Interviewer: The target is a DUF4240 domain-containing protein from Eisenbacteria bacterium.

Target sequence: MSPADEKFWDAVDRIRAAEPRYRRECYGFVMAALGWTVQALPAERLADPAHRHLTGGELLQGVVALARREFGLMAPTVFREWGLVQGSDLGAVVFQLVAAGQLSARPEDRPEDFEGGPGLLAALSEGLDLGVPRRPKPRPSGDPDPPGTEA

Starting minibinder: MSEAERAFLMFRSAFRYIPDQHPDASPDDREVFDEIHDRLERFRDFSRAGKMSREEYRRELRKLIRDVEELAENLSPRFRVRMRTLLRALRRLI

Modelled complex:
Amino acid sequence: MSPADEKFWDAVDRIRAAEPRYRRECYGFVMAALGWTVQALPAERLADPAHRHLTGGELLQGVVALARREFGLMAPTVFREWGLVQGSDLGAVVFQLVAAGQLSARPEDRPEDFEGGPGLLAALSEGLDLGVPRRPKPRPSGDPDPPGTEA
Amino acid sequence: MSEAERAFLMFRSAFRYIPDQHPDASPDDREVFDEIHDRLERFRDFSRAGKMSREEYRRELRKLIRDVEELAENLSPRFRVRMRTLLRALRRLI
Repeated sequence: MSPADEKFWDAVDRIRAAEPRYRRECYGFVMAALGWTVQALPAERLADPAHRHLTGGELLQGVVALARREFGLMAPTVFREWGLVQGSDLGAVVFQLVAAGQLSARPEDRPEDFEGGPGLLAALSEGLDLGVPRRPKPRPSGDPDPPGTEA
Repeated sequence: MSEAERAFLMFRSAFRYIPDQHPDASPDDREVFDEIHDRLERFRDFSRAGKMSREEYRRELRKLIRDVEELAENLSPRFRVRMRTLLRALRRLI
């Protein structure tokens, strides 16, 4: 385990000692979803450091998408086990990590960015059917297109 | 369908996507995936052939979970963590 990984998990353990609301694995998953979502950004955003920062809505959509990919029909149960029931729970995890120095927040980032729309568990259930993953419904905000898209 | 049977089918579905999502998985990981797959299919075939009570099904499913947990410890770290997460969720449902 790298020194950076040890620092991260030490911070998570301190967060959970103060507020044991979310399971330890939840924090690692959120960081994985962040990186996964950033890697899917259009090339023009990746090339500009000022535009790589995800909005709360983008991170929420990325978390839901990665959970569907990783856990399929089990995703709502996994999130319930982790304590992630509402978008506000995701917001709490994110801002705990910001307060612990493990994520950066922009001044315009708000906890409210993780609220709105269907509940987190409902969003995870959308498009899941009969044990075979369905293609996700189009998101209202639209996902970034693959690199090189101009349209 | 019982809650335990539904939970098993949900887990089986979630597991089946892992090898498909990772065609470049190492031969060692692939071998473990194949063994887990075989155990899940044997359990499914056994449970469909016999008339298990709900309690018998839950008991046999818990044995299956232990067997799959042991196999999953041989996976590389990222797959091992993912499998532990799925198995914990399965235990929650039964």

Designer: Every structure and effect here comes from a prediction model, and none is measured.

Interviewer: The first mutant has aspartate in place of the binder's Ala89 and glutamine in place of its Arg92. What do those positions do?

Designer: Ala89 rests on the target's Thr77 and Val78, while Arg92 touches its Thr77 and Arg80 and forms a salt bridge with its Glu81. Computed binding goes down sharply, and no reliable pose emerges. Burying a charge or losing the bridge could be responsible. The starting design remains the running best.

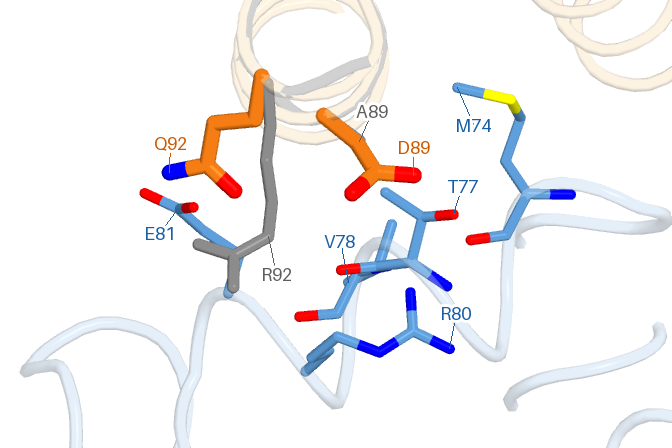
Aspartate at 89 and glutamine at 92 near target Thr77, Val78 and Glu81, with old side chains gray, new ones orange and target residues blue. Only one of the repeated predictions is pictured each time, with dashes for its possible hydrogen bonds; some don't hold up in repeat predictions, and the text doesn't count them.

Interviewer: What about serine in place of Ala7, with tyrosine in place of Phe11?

-- EXERCISE REQUIREMENTS --
Without including any picture, print all of the entries above exactly.

-- RESPONSE FOR THIS EXERCISE --
Interviewer: The target is a DUF4240 domain-containing protein from Eisenbacteria bacterium.

Target sequence: MSPADEKFWDAVDRIRAAEPRYRRECYGFVMAALGWTVQALPAERLADPAHRHLTGGELLQGVVALARREFGLMAPTVFREWGLVQGSDLGAVVFQLVAAGQLSARPEDRPEDFEGGPGLLAALSEGLDLGVPRRPKPRPSGDPDPPGTEA

Starting minibinder: MSEAERAFLMFRSAFRYIPDQHPDASPDDREVFDEIHDRLERFRDFSRAGKMSREEYRRELRKLIRDVEELAENLSPRFRVRMRTLLRALRRLI

Modelled complex:
Amino acid sequence: MSPADEKFWDAVDRIRAAEPRYRRECYGFVMAALGWTVQALPAERLADPAHRHLTGGELLQGVVALARREFGLMAPTVFREWGLVQGSDLGAVVFQLVAAGQLSARPEDRPEDFEGGPGLLAALSEGLDLGVPRRPKPRPSGDPDPPGTEA
Amino acid sequence: MSEAERAFLMFRSAFRYIPDQHPDASPDDREVFDEIHDRLERFRDFSRAGKMSREEYRRELRKLIRDVEELAENLSPRFRVRMRTLLRALRRLI
Repeated sequence: MSPADEKFWDAVDRIRAAEPRYRRECYGFVMAALGWTVQALPAERLADPAHRHLTGGELLQGVVALARREFGLMAPTVFREWGLVQGSDLGAVVFQLVAAGQLSARPEDRPEDFEGGPGLLAALSEGLDLGVPRRPKPRPSGDPDPPGTEA
Repeated sequence: MSEAERAFLMFRSAFRYIPDQHPDASPDDREVFDEIHDRLERFRDFSRAGKMSREEYRRELRKLIRDVEELAENLSPRFRVRMRTLLRALRRLI
């Protein structure tokens, strides 16, 4: 385990000692979803450091998408086990990590960015059917297109 | 369908996507995936052939979970963590 990984998990353990609301694995998953979502950004955003920062809505959509990919029909149960029931729970995890120095927040980032729309568990259930993953419904905000898209 | 049977089918579905999502998985990981797959299919075939009570099904499913947990410890770290997460969720449902 790298020194950076040890620092991260030490911070998570301190967060959970103060507020044991979310399971330890939840924090690692959120960081994985962040990186996964950033890697899917259009090339023009990746090339500009000022535009790589995800909005709360983008991170929420990325978390839901990665959970569907990783856990399929089990995703709502996994999130319930982790304590992630509402978008506000995701917001709490994110801002705990910001307060612990493990994520950066922009001044315009708000906890409210993780609220709105269907509940987190409902969003995870959308498009899941009969044990075979369905293609996700189009998101209202639209996902970034693959690199090189101009349209 | 019982809650335990539904939970098993949900887990089986979630597991089946892992090898498909990772065609470049190492031969060692692939071998473990194949063994887990075989155990899940044997359990499914056994449970469909016999008339298990709900309690018998839950008991046999818990044995299956232990067997799959042991196999999953041989996976590389990222797959091992993912499998532990799925198995914990399965235990929650039964």

Designer: Every structure and effect here comes from a prediction model, and none is measured.

Interviewer: The first mutant has aspartate in place of the binder's Ala89 and glutamine in place of its Arg92. What do those positions do?

Designer: Ala89 rests on the target's Thr77 and Val78, while Arg92 touches its Thr77 and Arg80 and forms a salt bridge with its Glu81. Computed binding goes down sharply, and no reliable pose emerges. Burying a charge or losing the bridge could be responsible. The starting design remains the running best.

Aspartate at 89 and glutamine at 92 near target Thr77, Val78 and Glu81, with old side chains gray, new ones orange and target residues blue. Only one of the repeated predictions is pictured each time, with dashes for its possible hydrogen bonds; some don't hold up in repeat predictions, and the text doesn't count them.

Interviewer: What about serine in place of Ala7, with tyrosine in place of Phe11?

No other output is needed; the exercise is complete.